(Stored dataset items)
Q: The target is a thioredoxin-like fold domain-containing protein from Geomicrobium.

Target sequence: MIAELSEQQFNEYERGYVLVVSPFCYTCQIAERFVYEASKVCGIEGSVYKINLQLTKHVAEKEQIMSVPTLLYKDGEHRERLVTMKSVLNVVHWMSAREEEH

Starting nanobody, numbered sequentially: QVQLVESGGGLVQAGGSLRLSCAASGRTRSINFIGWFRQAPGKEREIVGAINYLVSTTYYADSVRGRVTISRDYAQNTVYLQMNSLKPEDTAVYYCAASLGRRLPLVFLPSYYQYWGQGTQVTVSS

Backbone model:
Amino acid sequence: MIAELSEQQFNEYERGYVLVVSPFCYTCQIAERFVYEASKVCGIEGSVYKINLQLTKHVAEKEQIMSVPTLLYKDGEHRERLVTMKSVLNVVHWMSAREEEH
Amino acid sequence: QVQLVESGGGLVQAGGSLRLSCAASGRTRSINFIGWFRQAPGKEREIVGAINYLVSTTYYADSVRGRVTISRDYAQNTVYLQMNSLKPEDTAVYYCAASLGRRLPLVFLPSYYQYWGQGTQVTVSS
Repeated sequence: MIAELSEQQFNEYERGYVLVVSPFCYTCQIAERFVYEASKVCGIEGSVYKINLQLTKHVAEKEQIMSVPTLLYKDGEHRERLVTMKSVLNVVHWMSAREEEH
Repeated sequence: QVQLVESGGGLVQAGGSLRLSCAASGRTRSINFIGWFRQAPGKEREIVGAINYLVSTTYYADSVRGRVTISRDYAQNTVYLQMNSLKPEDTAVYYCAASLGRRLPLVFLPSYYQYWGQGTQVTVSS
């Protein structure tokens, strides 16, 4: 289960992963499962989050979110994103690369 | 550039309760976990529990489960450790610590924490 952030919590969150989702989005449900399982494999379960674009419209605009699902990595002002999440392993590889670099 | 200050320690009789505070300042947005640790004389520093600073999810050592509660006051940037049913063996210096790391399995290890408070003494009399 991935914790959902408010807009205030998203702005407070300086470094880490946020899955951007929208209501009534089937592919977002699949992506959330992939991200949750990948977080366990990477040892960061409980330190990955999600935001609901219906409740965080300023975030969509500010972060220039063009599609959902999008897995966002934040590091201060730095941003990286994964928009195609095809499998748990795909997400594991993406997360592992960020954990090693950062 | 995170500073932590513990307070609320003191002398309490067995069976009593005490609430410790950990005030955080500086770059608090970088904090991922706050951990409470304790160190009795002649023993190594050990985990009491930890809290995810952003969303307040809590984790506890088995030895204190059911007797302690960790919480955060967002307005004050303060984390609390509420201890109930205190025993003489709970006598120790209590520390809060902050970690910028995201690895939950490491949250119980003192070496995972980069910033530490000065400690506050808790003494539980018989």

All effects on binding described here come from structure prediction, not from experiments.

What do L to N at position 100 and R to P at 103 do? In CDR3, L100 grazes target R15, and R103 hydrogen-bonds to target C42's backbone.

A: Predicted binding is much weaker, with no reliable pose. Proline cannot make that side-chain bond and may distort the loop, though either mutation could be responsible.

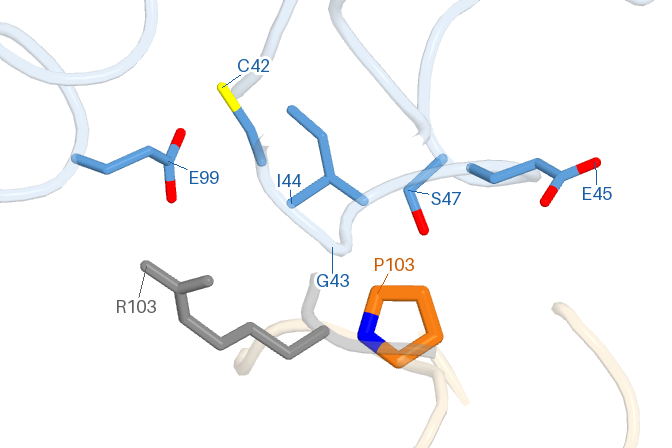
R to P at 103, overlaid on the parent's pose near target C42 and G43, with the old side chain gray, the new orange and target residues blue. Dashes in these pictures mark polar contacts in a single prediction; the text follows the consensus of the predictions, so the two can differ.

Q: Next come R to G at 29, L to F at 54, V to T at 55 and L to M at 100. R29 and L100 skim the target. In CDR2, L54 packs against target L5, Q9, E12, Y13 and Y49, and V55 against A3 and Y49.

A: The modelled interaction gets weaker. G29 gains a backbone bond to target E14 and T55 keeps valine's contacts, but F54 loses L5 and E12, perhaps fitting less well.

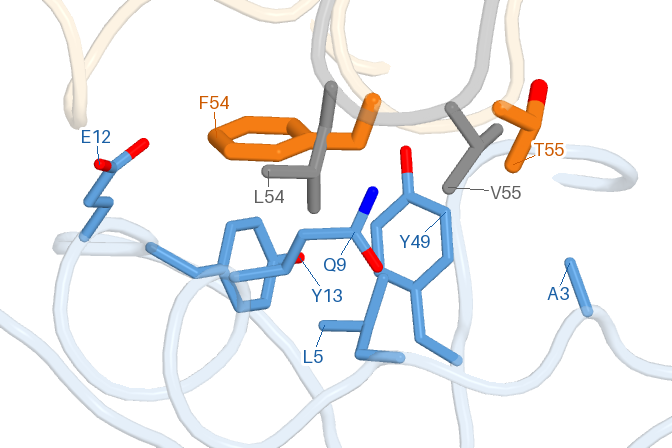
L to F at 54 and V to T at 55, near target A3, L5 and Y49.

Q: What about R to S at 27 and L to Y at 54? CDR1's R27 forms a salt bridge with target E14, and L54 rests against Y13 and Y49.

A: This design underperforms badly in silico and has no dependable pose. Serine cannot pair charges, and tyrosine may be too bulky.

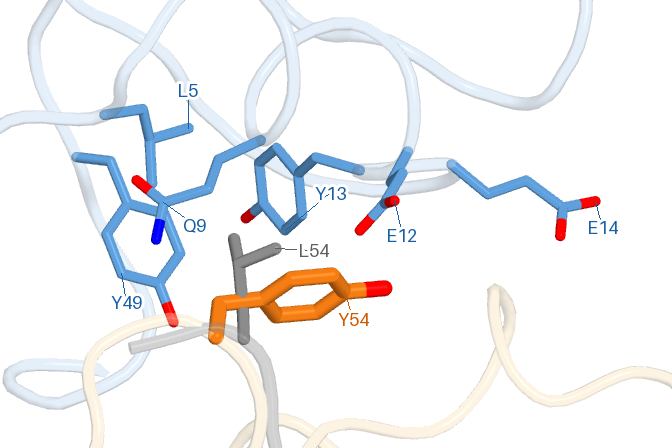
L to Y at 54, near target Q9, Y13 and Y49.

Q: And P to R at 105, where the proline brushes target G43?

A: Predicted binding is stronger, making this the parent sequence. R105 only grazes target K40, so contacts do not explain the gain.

» **WHAT TO WORK ON**
In the entries above, find each line with "near" and list it.

» **RESPONSE TO THE EXERCISE**
R to P at 103, overlaid on the parent's pose near target C42 and G43, with the old side chain gray, the new orange and target residues blue. Dashes in these pictures mark polar contacts in a single prediction; the text follows the consensus of the predictions, so the two can differ.
L to F at 54 and V to T at 55, near target A3, L5 and Y49.
L to Y at 54, near target Q9, Y13 and Y49.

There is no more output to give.